California Supreme Court Reinforces Powerful Anti-Toxic Laws

December 9, 1996

(9 Dec., 1996 — Oakland) In its first opportunity to interpret California’s innovative anti-toxics law, Proposition 65, the state’s highest court today gave the law the widest possible scope, saying it was carrying out the will of the voters.

“Californians’ water supplies are now protected from the highest snowfield in the Sierra to the end of the kitchen faucet,” said David Roe, Environmental Defense Fund (EDF) senior attorney and principal co-author of the ten-year-old law.

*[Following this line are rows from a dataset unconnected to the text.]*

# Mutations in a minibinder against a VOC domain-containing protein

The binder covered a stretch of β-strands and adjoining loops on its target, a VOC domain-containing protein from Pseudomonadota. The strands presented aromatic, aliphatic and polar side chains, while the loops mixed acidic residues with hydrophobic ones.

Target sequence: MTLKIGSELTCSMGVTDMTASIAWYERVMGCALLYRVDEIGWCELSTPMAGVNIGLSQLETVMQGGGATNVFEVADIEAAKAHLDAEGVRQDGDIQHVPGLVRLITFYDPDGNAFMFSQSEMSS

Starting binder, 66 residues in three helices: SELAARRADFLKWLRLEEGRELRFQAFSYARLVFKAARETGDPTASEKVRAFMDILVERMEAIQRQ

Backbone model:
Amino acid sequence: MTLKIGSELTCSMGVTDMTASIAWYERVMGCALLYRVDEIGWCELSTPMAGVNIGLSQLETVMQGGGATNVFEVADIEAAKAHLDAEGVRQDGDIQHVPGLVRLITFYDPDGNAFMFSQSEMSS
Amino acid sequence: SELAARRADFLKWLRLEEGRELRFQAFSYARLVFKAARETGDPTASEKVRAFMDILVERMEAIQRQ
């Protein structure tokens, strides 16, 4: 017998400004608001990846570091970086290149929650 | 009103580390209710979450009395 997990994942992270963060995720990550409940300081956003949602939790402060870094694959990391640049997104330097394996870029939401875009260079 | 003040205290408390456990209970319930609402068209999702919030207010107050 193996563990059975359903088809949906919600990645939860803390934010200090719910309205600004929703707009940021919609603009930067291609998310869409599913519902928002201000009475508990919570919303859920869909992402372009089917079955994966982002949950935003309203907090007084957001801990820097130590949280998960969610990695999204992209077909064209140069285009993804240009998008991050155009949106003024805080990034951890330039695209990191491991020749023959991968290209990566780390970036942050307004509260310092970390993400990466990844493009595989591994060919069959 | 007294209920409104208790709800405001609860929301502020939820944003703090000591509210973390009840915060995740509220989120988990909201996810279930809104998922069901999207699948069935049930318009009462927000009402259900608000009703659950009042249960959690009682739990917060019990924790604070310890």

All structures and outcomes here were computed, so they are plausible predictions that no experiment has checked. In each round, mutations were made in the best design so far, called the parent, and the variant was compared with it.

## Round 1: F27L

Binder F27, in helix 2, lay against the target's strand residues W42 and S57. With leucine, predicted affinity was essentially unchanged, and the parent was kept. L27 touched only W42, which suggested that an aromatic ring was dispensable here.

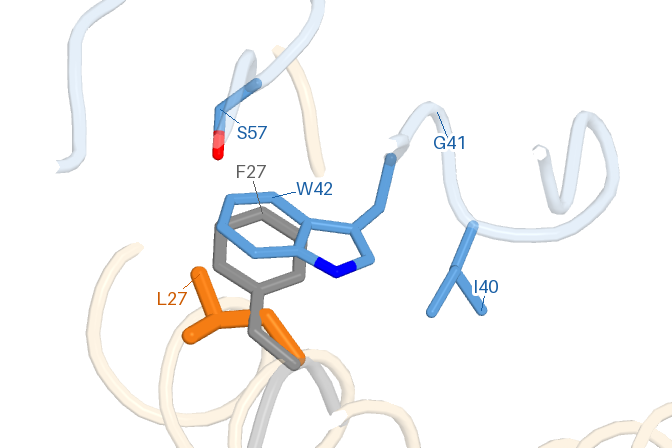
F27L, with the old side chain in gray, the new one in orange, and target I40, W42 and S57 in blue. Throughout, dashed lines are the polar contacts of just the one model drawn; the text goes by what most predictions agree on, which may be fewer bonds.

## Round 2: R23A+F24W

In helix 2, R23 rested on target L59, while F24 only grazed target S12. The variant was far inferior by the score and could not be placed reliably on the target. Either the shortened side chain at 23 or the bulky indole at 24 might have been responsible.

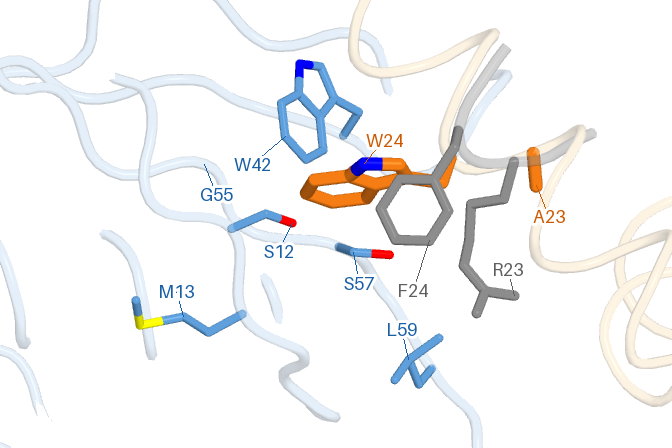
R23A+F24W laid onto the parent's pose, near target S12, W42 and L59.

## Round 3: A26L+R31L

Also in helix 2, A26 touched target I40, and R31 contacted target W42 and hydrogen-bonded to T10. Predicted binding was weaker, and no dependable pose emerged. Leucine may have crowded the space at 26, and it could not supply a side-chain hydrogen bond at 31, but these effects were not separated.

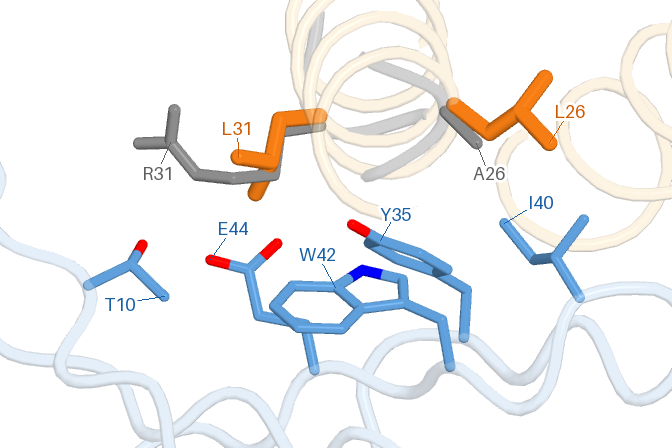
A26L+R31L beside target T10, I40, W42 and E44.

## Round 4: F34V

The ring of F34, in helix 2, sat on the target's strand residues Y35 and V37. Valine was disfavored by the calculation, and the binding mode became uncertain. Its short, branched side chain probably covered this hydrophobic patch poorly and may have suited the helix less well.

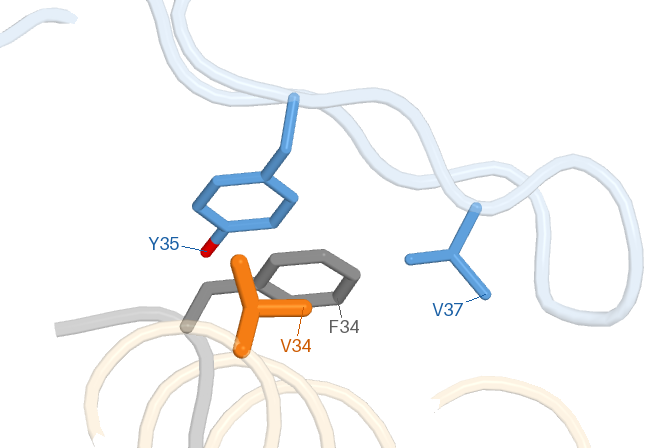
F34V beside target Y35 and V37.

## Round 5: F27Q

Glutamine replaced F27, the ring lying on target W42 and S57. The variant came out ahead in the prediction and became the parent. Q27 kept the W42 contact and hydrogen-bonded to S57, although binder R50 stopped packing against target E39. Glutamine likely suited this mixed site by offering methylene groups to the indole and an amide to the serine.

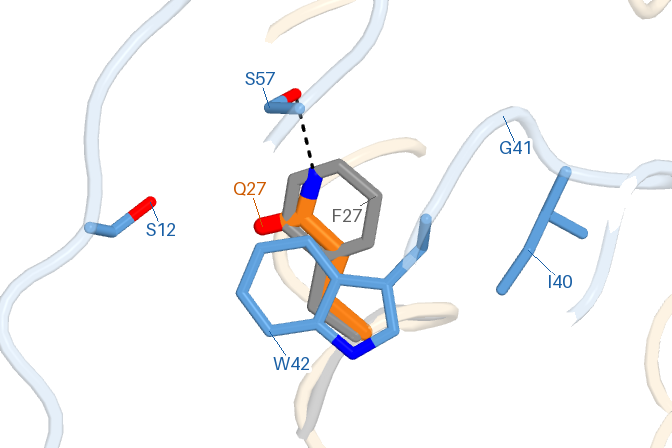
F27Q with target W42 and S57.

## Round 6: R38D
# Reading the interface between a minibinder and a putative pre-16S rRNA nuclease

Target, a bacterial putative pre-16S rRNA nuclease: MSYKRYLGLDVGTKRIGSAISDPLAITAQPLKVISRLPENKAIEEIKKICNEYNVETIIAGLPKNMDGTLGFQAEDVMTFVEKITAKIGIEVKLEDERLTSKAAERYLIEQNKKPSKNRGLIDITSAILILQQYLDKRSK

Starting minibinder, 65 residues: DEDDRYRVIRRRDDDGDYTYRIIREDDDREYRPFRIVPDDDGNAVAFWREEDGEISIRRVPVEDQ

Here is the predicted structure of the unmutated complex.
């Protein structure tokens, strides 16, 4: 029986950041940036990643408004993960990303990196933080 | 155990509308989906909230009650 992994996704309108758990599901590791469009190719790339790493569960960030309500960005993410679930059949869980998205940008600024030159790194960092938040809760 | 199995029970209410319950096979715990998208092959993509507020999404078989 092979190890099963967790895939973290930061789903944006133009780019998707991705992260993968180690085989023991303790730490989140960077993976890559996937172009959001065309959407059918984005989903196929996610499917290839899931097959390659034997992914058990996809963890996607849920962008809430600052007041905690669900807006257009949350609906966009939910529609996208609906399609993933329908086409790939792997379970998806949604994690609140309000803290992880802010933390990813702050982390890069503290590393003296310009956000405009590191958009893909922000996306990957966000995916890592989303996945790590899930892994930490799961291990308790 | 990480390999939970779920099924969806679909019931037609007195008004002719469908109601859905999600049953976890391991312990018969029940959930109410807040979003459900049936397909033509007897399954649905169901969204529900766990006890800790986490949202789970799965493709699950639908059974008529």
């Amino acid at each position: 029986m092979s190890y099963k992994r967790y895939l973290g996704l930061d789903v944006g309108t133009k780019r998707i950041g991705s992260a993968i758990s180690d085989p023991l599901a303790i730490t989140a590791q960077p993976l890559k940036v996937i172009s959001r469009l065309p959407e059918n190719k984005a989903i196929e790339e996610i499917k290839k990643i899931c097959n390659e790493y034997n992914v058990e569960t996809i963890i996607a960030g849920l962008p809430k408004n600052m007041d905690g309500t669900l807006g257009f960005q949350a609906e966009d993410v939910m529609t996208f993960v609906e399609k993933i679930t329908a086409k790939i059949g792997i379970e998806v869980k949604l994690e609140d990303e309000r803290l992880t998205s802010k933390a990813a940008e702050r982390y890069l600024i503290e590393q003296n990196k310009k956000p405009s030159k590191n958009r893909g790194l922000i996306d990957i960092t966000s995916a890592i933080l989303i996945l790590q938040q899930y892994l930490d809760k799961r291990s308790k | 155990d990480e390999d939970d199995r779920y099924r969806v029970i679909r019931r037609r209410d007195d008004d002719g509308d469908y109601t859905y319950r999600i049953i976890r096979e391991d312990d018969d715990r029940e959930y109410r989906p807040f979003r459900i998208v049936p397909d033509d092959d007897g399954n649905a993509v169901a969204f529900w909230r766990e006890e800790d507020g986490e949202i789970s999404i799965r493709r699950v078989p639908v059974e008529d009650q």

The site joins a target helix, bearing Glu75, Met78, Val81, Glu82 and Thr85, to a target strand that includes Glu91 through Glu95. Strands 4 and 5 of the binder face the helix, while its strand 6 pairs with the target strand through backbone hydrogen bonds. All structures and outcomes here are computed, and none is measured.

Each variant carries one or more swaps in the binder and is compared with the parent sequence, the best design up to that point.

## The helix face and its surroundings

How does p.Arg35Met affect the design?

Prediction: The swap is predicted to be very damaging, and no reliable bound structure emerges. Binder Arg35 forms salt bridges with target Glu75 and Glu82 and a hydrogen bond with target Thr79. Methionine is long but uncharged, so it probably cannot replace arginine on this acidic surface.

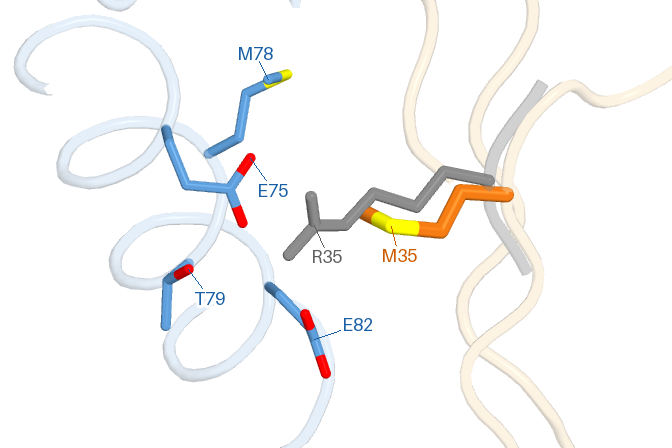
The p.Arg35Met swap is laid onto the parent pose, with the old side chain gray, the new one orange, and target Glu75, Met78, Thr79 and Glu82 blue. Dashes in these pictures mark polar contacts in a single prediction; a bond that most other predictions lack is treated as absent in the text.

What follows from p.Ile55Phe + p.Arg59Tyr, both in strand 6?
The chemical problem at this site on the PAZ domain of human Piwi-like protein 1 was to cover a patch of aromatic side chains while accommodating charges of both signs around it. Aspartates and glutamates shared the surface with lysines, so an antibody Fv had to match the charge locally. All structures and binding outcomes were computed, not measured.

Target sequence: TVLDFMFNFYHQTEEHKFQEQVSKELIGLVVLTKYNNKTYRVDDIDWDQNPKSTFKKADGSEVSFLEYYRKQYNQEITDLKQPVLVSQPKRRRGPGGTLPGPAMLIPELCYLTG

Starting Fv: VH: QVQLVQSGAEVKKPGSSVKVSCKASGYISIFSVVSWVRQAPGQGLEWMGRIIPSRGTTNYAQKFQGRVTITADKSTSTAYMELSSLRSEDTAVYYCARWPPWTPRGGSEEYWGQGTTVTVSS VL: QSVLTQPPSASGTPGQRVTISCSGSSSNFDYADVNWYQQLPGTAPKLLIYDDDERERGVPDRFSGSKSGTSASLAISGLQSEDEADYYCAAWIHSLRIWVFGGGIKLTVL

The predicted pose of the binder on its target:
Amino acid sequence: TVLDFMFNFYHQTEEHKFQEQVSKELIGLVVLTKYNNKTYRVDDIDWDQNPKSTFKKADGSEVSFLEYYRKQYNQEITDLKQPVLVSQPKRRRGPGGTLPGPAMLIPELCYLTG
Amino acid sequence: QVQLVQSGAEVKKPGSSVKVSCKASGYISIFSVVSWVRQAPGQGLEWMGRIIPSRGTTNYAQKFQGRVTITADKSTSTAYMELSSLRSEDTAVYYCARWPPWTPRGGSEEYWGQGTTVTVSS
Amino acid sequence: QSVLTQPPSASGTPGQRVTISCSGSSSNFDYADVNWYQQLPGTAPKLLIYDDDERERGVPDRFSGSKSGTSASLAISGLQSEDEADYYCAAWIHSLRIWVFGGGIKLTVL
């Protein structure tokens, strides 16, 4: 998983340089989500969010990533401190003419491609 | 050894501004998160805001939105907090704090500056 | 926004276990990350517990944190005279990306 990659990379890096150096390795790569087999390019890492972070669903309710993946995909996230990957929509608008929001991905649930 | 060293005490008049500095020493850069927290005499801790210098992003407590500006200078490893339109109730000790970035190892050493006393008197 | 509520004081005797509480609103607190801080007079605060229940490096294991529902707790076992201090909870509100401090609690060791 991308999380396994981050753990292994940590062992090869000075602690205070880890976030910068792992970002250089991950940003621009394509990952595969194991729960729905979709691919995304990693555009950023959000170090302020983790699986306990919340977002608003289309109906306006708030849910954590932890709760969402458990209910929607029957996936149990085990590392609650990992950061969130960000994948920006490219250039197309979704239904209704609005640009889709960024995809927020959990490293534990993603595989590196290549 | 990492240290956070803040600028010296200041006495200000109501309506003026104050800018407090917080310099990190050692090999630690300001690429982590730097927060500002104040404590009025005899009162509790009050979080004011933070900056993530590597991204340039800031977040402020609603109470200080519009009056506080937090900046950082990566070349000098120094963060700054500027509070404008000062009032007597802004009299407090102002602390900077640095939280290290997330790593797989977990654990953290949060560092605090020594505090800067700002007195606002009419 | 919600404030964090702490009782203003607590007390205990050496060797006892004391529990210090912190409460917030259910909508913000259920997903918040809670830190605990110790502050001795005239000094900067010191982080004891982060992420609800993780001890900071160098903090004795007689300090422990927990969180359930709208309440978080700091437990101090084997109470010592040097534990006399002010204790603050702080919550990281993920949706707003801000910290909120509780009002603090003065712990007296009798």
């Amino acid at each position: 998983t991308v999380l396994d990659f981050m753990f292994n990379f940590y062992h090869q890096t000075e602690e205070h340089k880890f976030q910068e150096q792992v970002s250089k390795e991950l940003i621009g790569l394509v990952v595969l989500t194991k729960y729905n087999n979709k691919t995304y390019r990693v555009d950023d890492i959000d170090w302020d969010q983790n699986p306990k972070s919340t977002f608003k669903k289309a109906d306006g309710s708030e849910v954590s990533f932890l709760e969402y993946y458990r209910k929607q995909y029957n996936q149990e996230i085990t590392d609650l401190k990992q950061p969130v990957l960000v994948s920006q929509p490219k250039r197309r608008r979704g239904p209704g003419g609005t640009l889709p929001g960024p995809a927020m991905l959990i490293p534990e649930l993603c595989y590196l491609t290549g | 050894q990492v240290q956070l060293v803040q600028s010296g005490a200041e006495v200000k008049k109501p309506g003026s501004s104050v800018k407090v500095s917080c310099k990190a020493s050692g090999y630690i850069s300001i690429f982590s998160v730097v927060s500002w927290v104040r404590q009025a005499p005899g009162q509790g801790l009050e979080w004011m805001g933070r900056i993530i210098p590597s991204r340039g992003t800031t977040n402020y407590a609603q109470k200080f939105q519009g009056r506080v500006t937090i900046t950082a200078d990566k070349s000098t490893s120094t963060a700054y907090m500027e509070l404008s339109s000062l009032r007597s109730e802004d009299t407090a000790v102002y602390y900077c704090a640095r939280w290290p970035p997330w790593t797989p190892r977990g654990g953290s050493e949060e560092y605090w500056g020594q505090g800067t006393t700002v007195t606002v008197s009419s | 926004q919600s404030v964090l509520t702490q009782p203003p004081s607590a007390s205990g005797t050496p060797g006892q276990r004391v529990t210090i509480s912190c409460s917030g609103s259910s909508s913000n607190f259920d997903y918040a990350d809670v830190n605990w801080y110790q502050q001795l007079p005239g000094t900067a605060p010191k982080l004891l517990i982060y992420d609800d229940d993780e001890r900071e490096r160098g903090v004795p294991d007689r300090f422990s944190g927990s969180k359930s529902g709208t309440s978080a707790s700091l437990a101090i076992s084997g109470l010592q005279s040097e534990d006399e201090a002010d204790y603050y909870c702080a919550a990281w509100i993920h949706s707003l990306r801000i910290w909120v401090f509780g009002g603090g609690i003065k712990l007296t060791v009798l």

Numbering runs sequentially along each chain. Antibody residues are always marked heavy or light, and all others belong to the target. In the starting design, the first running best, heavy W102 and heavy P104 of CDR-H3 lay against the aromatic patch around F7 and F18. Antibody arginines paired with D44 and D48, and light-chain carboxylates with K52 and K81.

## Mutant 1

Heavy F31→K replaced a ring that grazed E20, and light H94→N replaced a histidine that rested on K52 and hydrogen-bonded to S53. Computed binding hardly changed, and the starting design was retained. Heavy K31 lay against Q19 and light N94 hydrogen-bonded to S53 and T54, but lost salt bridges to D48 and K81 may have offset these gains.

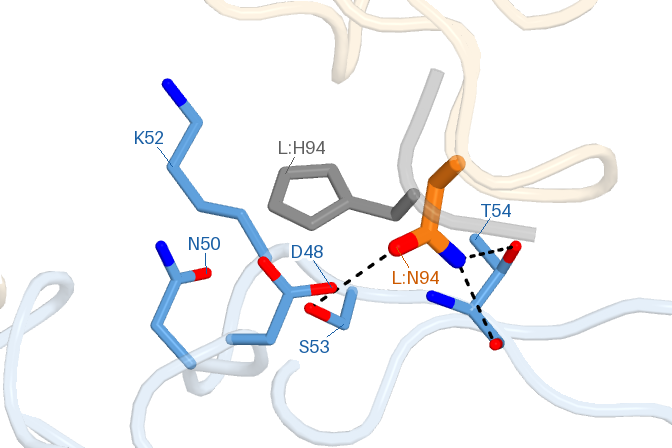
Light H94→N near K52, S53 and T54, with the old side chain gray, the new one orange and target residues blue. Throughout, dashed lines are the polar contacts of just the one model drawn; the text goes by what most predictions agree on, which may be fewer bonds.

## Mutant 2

In a case attacking faucets that are made out of lead-containing brass, which leach lead into water drawn from the tap, a lower court had ruled that Proposition 65’s protections against drinking water contamination did not apply because faucets were not a “source” of drinking water that voters intended to cover when the law was passed as a ballot initiative in 1986. Today’s ruling by the California Supreme Court firmly reversed the lower court, saying that the law should receive a broad interpretation.

Related cases, brought by EDF and other environmental groups, have already succeeded in forcing national manufacturers to eliminate lead-containing brass from pumps and valves made for use in private wells. “This case should sound the death knell for lead in plumbing fixtures, not just here in California but nationwide,” said Roe. “A state law is doing what decades of federal law hasn’t: Getting rid of an unnecessary source of contamination of the natural resource that all of us use and depend on every day.”

The case, People v. Superior Court (American Standard) No. S047833, was brought by the California attorney general against major faucet manufacturers under Proposition 65 after an investigation and notice by several environmental groups led by the Natural Resources Defense Council.